Consequences and Management
Resistance leads to treatment failure as viral load rebounds and CD4 counts drop; genotypic testing identifies mutations to guide regimen switches. Strategies like boosted regimens and adherence support minimize emergence, with newer drugs like lenacapavir showing higher barriers.
Morphology of HIV Virus
Human immunodeficiency virus (HIV) is a spherical, enveloped retrovirus about 100 to 120 nm in diameter, with a characteristic “doughnut-like” appearance in immature forms and a mature cone-shaped core inside the lipid envelope. Structurally, it follows the general organization of lentiviruses within the Retroviridae family and is composed of several distinct layers and components.

Overall Shape and Size
HIV virions are roughly spherical and measure approximately 100 to 120 nm in diameter, making them much smaller than a red blood cell or typical host cell.
The outer surface shows irregular, knob-like spikes due to protruding viral glycoproteins, giving the virus a somewhat pleomorphic appearance under electron microscopy.

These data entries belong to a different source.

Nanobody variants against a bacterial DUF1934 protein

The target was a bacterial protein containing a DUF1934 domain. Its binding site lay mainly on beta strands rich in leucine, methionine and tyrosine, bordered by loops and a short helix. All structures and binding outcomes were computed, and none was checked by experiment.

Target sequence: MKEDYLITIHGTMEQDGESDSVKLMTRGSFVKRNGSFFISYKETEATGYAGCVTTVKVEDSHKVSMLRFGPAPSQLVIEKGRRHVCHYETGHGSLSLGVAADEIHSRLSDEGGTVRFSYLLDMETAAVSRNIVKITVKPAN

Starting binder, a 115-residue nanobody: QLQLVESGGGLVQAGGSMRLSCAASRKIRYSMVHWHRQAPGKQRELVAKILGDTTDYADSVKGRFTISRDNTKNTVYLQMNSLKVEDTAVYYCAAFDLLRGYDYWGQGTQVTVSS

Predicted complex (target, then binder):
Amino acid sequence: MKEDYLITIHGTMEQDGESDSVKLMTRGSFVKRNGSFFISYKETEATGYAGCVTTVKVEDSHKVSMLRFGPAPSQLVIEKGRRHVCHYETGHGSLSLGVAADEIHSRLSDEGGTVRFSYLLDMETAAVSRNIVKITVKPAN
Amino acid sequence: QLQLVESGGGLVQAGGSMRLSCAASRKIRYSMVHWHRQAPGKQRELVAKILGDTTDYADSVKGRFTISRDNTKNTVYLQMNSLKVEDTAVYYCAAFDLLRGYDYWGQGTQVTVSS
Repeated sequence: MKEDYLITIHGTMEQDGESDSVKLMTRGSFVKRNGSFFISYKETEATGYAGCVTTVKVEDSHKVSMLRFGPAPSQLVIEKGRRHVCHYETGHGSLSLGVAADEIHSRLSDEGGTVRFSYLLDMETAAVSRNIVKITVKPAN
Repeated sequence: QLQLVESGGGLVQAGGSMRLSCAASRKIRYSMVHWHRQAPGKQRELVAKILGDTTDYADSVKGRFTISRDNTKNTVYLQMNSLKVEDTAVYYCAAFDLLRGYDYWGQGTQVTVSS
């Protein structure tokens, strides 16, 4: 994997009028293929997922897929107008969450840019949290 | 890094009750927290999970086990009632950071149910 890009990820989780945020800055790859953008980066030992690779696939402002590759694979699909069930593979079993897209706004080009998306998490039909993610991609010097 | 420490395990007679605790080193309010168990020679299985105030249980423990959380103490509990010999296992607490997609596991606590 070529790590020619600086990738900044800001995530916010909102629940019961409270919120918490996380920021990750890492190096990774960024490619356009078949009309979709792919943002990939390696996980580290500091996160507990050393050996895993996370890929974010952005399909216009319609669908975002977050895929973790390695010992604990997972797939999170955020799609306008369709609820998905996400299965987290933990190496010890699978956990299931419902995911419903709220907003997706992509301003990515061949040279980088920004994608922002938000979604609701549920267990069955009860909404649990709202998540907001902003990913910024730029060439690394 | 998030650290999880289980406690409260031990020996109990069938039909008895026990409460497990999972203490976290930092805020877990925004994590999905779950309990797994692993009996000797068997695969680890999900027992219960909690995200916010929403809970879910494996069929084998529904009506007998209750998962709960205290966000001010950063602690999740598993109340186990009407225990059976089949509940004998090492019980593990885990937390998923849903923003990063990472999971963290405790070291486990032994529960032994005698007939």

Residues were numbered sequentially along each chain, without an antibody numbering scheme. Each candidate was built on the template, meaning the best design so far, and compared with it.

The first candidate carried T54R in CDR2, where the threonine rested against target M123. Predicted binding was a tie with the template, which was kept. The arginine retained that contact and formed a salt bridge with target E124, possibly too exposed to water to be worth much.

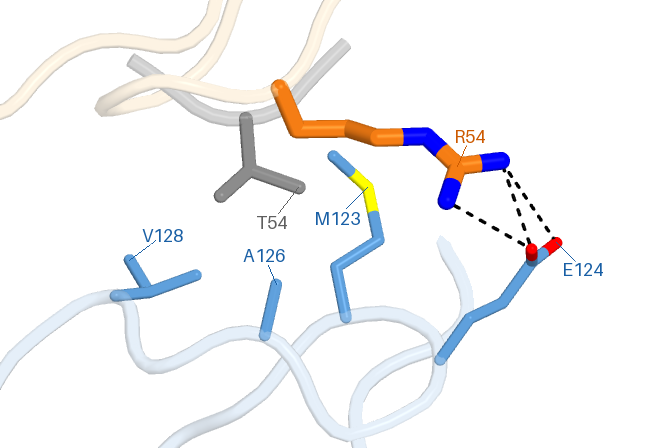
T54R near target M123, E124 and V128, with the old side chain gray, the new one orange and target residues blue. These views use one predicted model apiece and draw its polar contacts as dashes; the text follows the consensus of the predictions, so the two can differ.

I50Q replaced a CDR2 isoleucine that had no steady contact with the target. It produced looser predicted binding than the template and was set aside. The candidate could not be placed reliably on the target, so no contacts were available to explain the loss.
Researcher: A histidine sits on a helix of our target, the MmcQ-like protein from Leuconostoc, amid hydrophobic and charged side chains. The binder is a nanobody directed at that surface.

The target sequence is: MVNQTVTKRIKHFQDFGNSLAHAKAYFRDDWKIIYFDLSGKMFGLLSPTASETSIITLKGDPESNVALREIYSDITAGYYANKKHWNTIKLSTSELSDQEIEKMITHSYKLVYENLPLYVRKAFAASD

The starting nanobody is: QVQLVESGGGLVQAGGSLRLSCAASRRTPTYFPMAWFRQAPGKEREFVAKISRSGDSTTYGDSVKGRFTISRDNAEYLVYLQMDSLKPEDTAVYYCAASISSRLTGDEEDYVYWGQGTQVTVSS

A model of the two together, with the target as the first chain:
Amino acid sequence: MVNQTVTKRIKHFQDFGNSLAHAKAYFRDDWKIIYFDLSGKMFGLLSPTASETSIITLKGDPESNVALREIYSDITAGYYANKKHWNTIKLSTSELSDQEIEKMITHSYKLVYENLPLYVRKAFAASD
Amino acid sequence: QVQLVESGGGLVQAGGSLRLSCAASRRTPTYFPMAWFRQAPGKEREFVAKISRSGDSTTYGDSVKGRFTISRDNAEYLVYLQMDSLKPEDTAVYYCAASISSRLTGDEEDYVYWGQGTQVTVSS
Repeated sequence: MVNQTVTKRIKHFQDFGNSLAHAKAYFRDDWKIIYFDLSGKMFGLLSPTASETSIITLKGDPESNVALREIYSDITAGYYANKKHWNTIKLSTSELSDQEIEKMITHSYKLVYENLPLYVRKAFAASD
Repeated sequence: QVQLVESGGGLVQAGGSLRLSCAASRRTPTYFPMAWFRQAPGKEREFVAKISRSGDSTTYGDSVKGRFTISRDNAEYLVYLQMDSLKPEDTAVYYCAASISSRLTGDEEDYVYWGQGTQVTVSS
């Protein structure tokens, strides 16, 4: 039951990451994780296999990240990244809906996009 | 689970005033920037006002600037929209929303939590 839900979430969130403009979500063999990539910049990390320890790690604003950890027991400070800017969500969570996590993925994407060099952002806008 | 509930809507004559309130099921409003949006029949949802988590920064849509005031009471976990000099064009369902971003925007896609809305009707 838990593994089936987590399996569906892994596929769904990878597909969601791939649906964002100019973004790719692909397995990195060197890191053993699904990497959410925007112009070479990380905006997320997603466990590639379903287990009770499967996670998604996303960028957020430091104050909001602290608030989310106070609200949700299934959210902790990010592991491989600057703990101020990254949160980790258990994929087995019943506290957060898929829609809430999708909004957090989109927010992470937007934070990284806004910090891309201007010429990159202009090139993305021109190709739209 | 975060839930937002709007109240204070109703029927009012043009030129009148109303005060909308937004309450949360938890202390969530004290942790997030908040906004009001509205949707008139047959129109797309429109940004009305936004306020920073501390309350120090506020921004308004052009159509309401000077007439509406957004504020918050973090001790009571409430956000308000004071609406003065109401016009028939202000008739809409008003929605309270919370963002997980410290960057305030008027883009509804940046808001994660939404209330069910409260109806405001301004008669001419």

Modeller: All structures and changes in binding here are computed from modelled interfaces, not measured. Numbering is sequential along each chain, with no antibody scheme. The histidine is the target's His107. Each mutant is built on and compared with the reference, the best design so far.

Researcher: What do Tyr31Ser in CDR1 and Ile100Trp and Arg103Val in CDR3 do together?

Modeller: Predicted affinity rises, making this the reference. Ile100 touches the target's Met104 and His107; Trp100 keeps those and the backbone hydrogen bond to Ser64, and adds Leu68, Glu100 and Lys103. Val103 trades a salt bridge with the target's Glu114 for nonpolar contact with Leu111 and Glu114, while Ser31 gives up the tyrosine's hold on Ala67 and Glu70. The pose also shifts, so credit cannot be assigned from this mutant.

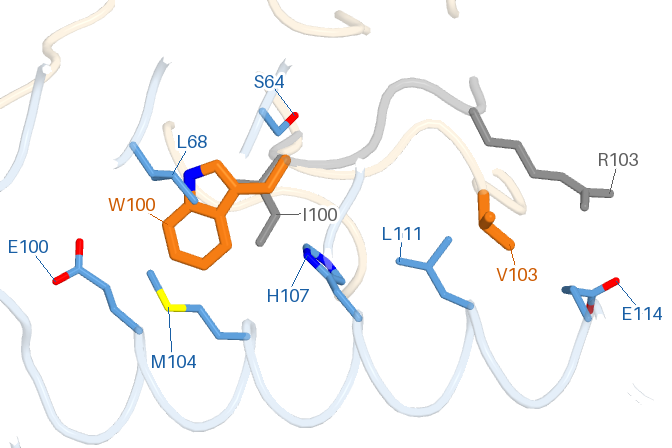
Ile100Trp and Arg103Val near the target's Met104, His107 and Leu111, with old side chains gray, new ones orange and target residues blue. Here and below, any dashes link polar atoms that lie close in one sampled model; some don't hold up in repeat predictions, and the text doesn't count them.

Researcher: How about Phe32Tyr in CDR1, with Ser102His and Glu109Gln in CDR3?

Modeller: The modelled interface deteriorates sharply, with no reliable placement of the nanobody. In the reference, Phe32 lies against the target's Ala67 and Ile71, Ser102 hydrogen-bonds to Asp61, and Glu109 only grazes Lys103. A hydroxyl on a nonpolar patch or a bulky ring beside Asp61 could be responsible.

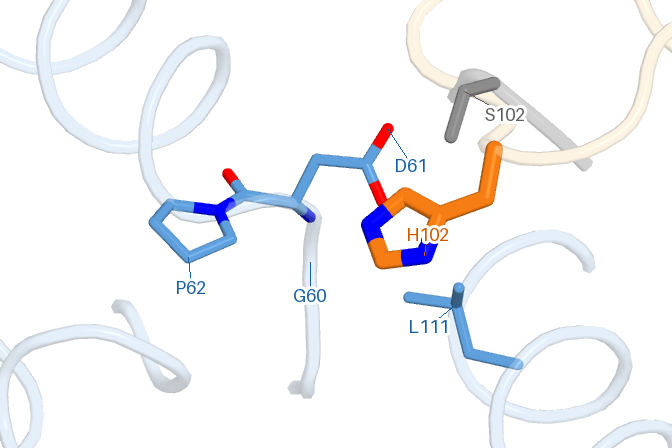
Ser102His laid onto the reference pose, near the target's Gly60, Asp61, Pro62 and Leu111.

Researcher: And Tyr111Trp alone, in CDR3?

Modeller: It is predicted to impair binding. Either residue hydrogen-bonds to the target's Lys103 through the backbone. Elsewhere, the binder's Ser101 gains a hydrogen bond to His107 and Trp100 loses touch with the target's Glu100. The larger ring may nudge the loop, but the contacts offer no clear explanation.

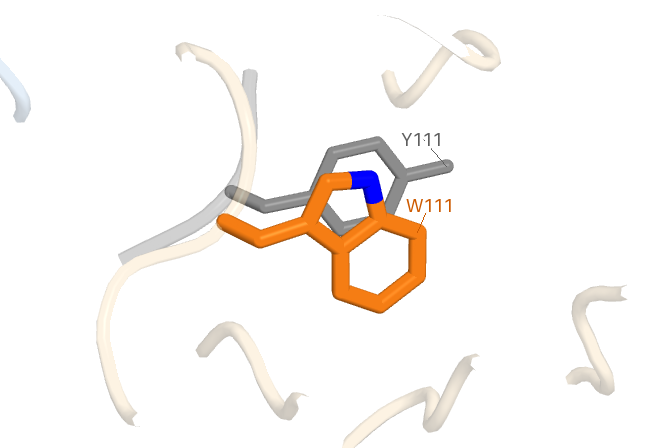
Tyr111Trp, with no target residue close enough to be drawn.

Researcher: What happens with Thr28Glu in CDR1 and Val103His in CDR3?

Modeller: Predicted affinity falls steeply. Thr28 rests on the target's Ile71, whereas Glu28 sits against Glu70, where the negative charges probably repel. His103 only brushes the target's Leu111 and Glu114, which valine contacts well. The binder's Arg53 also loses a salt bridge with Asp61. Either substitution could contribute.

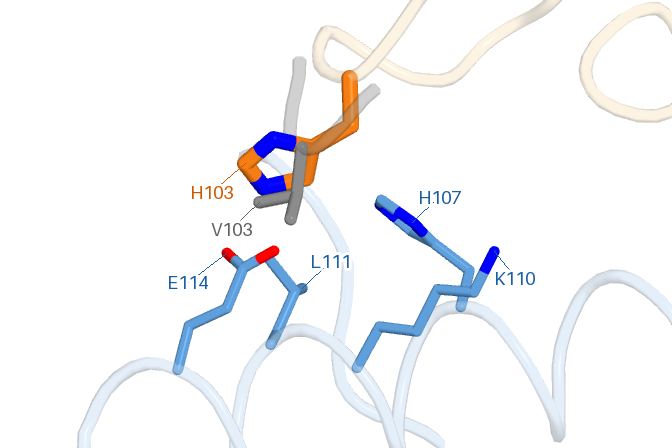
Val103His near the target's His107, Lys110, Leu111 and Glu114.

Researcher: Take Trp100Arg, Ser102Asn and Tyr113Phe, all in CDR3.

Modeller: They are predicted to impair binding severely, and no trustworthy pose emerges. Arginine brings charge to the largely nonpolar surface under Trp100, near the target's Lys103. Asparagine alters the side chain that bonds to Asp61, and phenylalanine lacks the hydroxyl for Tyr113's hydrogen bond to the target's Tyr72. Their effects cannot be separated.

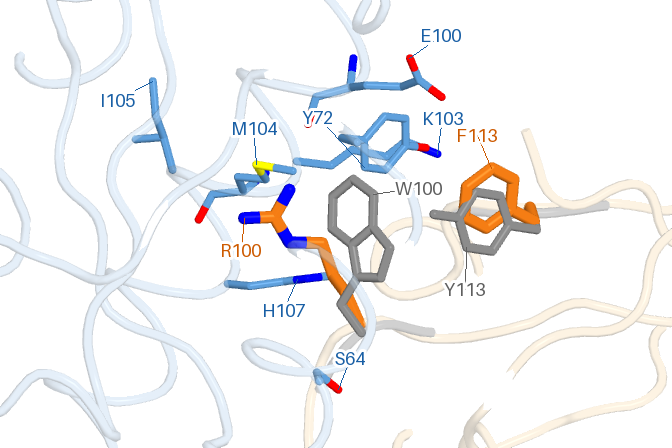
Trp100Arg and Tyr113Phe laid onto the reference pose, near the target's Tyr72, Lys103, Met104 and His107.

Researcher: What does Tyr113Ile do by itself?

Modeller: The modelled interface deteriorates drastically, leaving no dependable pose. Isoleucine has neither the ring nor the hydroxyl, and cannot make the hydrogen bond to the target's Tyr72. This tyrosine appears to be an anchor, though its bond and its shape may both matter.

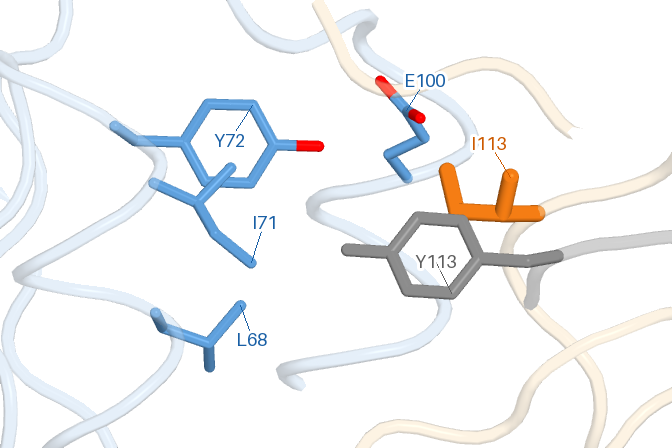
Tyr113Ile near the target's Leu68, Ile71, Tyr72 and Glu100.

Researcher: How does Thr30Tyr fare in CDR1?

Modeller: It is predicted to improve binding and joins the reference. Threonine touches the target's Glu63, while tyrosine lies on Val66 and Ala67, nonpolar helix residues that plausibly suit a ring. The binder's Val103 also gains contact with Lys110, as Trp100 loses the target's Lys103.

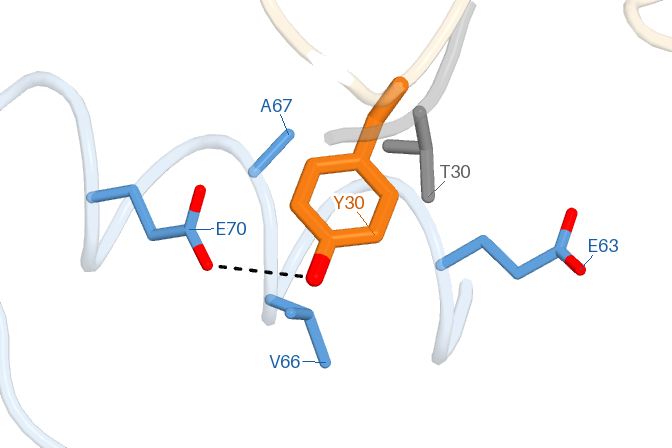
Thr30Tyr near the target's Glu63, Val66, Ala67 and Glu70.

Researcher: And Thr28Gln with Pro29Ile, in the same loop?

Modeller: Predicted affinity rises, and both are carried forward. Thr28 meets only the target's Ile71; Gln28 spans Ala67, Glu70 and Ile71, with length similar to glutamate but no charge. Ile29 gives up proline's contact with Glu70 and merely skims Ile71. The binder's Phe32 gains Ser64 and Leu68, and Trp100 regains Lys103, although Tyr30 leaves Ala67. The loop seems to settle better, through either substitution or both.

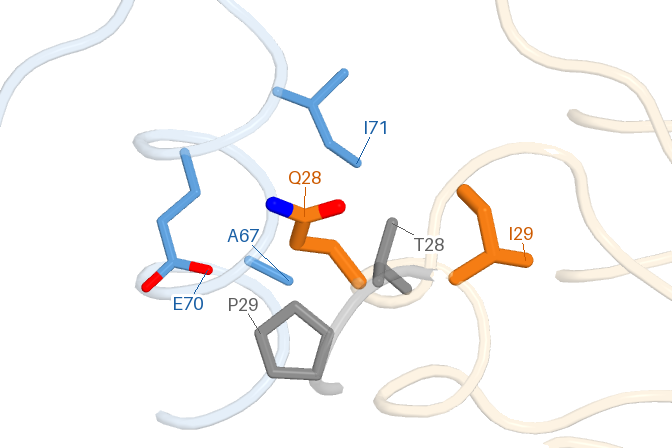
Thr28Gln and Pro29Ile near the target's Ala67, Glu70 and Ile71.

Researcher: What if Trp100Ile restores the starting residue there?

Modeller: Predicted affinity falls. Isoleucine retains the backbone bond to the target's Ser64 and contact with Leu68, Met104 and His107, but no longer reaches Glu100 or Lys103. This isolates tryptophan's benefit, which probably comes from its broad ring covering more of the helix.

Envelope and Glycoproteins
The outer surface is a lipid bilayer derived from the host-cell plasma membrane, studded with viral envelope glycoproteins.
The envelope spikes are trimers of gp120 (surface glycoprotein) noncovalently associated with gp41 (transmembrane glycoprotein), which mediate attachment to CD4 and coreceptors on target cells.
Matrix and Capsid Core
Beneath the envelope lies a matrix layer made of the viral protein p17 (MA), which links the envelope to the internal core.
The interior contains a conical capsid composed mainly of p24 (CA) protein, enclosing the viral RNA genome and associated enzymes.
Genome and Internal Components
The core houses two identical, non-covalently linked copies of positive-sense, single-stranded RNA (about 9 to 10 kb) plus the viral enzymes reverse transcriptase, integrase, and protease.
The RNA is complexed with the nucleocapsid protein p7 (NC) and accessory proteins such as Vpr and others, forming a ribonucleoprotein complex inside the capsid.